(Excerpts from a dataset)
________________

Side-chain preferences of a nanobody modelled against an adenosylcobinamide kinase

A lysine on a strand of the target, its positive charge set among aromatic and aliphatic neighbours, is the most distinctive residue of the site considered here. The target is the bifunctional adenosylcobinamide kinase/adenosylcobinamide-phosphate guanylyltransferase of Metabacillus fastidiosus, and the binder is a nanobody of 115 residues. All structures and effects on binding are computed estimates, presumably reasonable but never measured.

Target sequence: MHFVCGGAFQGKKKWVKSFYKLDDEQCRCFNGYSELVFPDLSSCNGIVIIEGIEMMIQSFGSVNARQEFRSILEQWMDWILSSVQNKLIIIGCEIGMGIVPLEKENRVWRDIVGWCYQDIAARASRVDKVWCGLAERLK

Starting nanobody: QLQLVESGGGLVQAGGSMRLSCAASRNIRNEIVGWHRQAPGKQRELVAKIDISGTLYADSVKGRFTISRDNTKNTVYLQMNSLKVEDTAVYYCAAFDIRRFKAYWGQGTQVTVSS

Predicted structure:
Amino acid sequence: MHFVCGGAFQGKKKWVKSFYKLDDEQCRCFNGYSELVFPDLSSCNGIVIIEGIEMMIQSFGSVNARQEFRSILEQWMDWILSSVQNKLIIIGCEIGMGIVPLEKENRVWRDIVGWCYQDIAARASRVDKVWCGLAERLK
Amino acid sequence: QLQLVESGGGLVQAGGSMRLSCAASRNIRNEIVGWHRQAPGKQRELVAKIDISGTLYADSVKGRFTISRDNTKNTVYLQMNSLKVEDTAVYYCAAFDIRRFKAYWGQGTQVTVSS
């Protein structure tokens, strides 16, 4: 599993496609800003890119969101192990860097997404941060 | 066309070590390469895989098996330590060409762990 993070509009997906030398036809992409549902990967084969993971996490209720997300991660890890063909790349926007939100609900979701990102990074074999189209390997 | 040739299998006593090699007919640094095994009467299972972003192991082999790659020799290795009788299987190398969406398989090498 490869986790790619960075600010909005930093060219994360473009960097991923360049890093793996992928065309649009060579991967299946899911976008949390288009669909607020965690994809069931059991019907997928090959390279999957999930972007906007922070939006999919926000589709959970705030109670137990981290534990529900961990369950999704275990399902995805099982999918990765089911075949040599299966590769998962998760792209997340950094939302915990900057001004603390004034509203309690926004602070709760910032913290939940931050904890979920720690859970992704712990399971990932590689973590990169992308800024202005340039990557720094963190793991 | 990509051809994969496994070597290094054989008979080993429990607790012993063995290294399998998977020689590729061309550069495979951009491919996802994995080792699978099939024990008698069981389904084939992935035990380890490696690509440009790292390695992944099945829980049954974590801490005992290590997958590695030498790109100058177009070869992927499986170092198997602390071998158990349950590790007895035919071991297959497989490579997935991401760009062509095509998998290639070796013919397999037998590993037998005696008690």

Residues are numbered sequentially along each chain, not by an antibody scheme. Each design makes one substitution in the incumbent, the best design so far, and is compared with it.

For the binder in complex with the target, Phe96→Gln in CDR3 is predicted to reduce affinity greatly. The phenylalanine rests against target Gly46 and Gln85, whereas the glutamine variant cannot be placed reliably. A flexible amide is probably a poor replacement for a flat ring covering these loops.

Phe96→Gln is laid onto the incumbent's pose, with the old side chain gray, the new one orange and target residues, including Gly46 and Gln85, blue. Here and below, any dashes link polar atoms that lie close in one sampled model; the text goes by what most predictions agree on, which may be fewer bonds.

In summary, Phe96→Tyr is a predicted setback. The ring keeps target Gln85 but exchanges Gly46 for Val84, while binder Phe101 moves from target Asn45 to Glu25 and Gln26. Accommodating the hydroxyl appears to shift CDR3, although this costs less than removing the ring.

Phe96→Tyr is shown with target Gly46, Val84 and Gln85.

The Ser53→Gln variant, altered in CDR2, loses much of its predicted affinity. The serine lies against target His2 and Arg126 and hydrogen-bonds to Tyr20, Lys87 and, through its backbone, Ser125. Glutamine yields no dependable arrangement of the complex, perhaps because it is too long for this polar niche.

________________

Instructions for the task: What must be transcribed is the run of lines from the one containing "Phe96→Gln is laid" to the last line of the data above, inclusive, and only that.

Expected answer:
Phe96→Gln is laid onto the incumbent's pose, with the old side chain gray, the new one orange and target residues, including Gly46 and Gln85, blue. Here and below, any dashes link polar atoms that lie close in one sampled model; the text goes by what most predictions agree on, which may be fewer bonds.

In summary, Phe96→Tyr is a predicted setback. The ring keeps target Gln85 but exchanges Gly46 for Val84, while binder Phe101 moves from target Asn45 to Glu25 and Gln26. Accommodating the hydroxyl appears to shift CDR3, although this costs less than removing the ring.

Phe96→Tyr is shown with target Gly46, Val84 and Gln85.

The Ser53→Gln variant, altered in CDR2, loses much of its predicted affinity. The serine lies against target His2 and Arg126 and hydrogen-bonds to Tyr20, Lys87 and, through its backbone, Ser125. Glutamine yields no dependable arrangement of the complex, perhaps because it is too long for this polar niche.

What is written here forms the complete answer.